BEGIN Exercise input

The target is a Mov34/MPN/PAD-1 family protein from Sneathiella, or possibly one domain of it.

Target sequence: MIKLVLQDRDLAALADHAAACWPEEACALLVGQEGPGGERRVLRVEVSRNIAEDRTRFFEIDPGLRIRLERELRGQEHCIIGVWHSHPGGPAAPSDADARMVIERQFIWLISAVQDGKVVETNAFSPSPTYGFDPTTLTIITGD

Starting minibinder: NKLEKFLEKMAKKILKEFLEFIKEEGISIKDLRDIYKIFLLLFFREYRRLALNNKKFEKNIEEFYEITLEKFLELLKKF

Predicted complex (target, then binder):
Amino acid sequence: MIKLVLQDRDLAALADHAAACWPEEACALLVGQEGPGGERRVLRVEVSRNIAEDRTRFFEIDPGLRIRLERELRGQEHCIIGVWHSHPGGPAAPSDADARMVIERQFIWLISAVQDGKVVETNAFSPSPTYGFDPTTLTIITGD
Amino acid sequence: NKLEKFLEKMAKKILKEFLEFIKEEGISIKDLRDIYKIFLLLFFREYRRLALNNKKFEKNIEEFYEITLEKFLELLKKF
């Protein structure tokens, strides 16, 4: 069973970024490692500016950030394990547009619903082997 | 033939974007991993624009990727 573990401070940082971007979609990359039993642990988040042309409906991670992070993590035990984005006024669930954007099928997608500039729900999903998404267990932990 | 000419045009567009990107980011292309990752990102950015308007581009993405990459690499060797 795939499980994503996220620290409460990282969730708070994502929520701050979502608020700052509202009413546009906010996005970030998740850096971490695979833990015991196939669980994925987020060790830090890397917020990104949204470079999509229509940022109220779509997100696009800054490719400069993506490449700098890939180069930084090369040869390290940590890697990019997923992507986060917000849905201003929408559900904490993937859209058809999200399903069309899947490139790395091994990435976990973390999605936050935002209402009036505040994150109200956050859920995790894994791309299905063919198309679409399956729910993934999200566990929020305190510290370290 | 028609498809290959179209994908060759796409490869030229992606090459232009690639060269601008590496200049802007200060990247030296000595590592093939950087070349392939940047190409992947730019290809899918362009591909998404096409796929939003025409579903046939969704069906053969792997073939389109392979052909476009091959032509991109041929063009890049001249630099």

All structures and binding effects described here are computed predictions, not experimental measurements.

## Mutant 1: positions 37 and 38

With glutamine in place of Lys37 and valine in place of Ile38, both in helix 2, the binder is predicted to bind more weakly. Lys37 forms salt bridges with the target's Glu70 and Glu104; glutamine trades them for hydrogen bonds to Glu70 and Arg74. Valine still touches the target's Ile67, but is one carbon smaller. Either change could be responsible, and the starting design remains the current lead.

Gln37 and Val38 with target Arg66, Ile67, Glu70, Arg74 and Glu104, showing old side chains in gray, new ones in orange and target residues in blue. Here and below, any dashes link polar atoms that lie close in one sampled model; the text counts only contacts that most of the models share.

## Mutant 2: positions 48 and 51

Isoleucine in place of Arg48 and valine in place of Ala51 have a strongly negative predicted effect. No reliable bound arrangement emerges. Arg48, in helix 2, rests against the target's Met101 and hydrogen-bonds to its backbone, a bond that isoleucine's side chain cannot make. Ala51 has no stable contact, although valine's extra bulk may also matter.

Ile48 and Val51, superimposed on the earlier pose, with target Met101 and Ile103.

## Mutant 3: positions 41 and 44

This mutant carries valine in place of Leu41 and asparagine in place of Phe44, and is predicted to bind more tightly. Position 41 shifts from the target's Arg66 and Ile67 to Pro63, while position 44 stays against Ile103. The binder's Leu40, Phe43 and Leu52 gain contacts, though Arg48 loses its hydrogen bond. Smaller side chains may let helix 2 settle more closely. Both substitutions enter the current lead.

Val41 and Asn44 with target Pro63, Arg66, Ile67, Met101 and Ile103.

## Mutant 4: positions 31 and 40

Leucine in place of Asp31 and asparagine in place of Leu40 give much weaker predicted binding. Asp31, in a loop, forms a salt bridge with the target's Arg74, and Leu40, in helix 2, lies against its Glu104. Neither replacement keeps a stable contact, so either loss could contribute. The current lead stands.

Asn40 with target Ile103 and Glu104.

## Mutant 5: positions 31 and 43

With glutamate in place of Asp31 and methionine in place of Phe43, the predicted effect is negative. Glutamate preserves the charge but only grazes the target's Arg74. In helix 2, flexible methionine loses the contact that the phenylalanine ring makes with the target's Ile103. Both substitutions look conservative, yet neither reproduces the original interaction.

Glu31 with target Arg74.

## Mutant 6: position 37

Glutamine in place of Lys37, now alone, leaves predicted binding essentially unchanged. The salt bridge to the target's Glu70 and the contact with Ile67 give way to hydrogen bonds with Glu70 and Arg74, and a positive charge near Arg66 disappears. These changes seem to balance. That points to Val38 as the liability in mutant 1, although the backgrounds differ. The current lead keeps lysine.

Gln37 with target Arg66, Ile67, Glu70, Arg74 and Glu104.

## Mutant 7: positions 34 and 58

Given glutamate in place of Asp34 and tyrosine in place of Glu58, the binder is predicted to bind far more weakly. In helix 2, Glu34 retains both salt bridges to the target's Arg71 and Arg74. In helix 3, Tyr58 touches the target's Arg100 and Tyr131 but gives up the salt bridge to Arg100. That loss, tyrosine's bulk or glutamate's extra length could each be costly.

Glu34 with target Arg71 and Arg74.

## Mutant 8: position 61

END Exercise input
BEGIN Exercise input

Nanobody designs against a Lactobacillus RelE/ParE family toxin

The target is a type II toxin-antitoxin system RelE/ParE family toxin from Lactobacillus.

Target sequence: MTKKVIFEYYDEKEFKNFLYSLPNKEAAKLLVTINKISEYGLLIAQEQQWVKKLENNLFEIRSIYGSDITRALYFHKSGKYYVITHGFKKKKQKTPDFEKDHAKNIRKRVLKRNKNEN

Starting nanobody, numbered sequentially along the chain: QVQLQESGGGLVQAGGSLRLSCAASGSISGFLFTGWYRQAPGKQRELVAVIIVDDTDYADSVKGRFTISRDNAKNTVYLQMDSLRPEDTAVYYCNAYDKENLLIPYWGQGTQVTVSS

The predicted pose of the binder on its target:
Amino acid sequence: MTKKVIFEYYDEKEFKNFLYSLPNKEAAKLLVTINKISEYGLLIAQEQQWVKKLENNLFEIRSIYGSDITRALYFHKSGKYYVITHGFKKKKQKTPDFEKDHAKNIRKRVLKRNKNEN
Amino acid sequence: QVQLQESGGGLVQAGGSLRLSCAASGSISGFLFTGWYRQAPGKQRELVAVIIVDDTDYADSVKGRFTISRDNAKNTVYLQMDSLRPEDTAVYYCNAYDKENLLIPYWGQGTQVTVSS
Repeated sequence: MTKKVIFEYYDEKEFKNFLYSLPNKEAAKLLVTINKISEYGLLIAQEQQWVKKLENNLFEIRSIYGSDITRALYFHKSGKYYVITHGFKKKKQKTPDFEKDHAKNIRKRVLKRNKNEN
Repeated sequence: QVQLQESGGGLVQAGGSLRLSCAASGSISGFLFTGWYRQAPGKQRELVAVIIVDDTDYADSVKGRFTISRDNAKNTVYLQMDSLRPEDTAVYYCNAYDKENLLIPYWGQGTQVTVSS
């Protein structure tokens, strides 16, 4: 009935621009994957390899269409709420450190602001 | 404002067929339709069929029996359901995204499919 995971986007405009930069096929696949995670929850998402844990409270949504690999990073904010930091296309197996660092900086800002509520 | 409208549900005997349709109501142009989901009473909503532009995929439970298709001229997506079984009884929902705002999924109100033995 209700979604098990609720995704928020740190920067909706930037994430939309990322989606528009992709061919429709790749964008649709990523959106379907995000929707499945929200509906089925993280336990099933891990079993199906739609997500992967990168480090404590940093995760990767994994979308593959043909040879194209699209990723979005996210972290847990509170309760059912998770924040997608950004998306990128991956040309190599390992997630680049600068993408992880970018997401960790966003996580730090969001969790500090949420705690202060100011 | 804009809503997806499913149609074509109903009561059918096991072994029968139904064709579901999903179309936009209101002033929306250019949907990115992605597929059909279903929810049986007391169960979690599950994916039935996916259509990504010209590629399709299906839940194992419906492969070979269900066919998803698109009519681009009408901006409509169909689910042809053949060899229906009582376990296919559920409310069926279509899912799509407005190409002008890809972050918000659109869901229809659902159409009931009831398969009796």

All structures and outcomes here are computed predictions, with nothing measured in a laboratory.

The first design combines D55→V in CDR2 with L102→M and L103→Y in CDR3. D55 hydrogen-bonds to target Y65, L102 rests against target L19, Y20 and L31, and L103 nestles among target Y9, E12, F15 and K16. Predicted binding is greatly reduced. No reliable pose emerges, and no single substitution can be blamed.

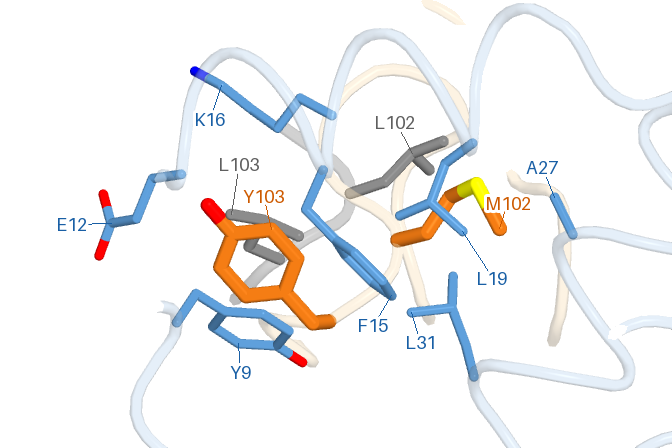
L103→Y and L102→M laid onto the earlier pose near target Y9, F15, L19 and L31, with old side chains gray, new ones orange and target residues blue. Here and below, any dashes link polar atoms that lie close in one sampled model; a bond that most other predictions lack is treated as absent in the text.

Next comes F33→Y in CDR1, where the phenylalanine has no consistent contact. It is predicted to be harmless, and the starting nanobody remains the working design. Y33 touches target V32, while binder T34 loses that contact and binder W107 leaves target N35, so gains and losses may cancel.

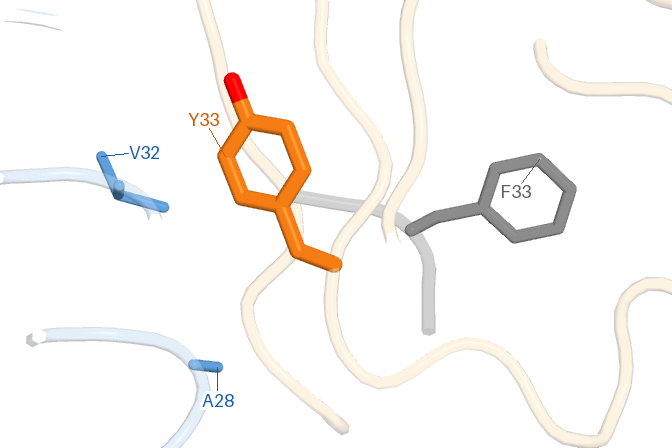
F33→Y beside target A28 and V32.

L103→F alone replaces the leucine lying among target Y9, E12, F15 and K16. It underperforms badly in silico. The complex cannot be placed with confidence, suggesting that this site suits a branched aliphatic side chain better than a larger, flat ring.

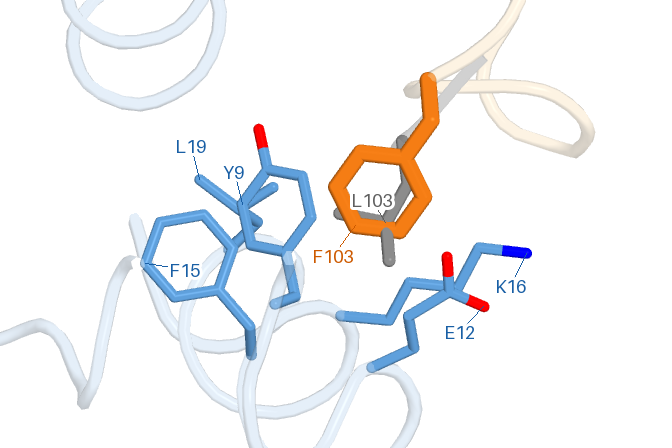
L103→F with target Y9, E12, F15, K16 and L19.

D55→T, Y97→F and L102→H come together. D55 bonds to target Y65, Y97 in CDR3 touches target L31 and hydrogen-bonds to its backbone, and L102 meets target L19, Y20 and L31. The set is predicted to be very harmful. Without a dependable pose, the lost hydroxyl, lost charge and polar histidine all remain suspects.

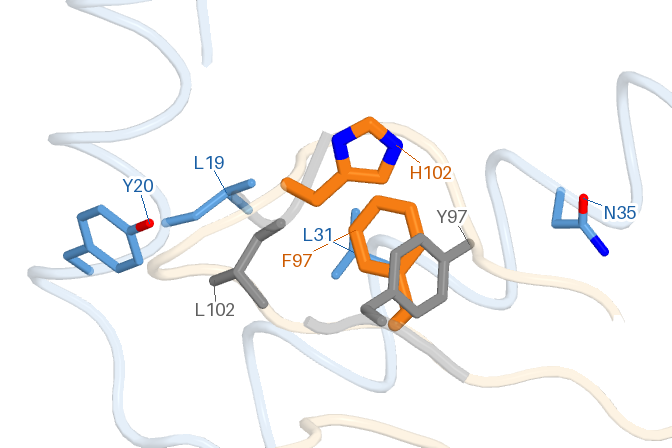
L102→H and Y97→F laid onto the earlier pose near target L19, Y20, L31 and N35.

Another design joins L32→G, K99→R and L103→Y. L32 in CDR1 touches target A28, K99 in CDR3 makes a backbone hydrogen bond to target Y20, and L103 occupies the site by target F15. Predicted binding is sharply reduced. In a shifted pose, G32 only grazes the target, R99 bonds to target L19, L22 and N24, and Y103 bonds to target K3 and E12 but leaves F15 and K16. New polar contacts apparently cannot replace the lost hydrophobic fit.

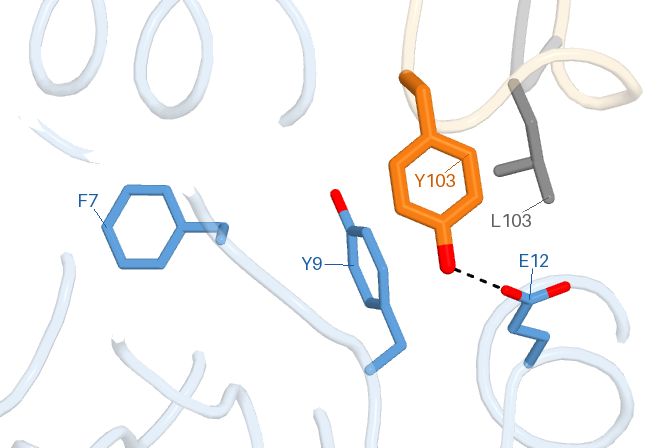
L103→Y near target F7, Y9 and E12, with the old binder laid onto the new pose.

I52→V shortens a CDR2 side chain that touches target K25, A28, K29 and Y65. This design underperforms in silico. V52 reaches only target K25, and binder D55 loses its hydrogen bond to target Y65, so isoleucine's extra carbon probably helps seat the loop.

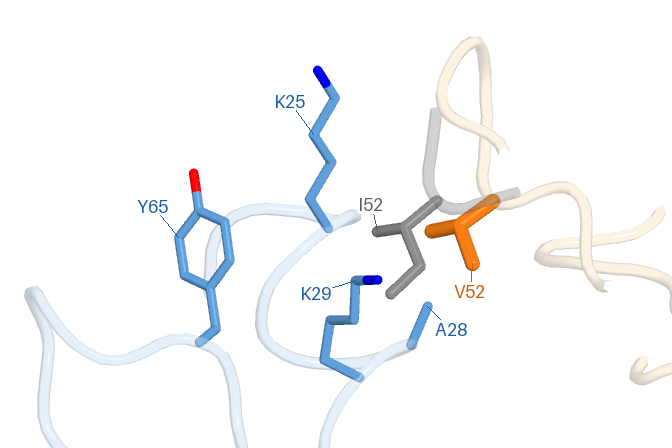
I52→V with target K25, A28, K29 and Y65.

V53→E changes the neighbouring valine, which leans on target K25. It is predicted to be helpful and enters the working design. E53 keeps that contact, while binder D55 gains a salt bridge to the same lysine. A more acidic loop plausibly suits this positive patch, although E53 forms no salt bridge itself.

END Exercise input

Problem to solve.
Can you repeat, word for word, every line above from the one containing "The target is a Mov34/MPN/PAD-1" down to the one containing "## Mutant 1: positions 37 and 38", including both?

Exercise result.
The target is a Mov34/MPN/PAD-1 family protein from Sneathiella, or possibly one domain of it.

Target sequence: MIKLVLQDRDLAALADHAAACWPEEACALLVGQEGPGGERRVLRVEVSRNIAEDRTRFFEIDPGLRIRLERELRGQEHCIIGVWHSHPGGPAAPSDADARMVIERQFIWLISAVQDGKVVETNAFSPSPTYGFDPTTLTIITGD

Starting minibinder: NKLEKFLEKMAKKILKEFLEFIKEEGISIKDLRDIYKIFLLLFFREYRRLALNNKKFEKNIEEFYEITLEKFLELLKKF

Predicted complex (target, then binder):
Amino acid sequence: MIKLVLQDRDLAALADHAAACWPEEACALLVGQEGPGGERRVLRVEVSRNIAEDRTRFFEIDPGLRIRLERELRGQEHCIIGVWHSHPGGPAAPSDADARMVIERQFIWLISAVQDGKVVETNAFSPSPTYGFDPTTLTIITGD
Amino acid sequence: NKLEKFLEKMAKKILKEFLEFIKEEGISIKDLRDIYKIFLLLFFREYRRLALNNKKFEKNIEEFYEITLEKFLELLKKF
């Protein structure tokens, strides 16, 4: 069973970024490692500016950030394990547009619903082997 | 033939974007991993624009990727 573990401070940082971007979609990359039993642990988040042309409906991670992070993590035990984005006024669930954007099928997608500039729900999903998404267990932990 | 000419045009567009990107980011292309990752990102950015308007581009993405990459690499060797 795939499980994503996220620290409460990282969730708070994502929520701050979502608020700052509202009413546009906010996005970030998740850096971490695979833990015991196939669980994925987020060790830090890397917020990104949204470079999509229509940022109220779509997100696009800054490719400069993506490449700098890939180069930084090369040869390290940590890697990019997923992507986060917000849905201003929408559900904490993937859209058809999200399903069309899947490139790395091994990435976990973390999605936050935002209402009036505040994150109200956050859920995790894994791309299905063919198309679409399956729910993934999200566990929020305190510290370290 | 028609498809290959179209994908060759796409490869030229992606090459232009690639060269601008590496200049802007200060990247030296000595590592093939950087070349392939940047190409992947730019290809899918362009591909998404096409796929939003025409579903046939969704069906053969792997073939389109392979052909476009091959032509991109041929063009890049001249630099």

All structures and binding effects described here are computed predictions, not experimental measurements.

## Mutant 1: positions 37 and 38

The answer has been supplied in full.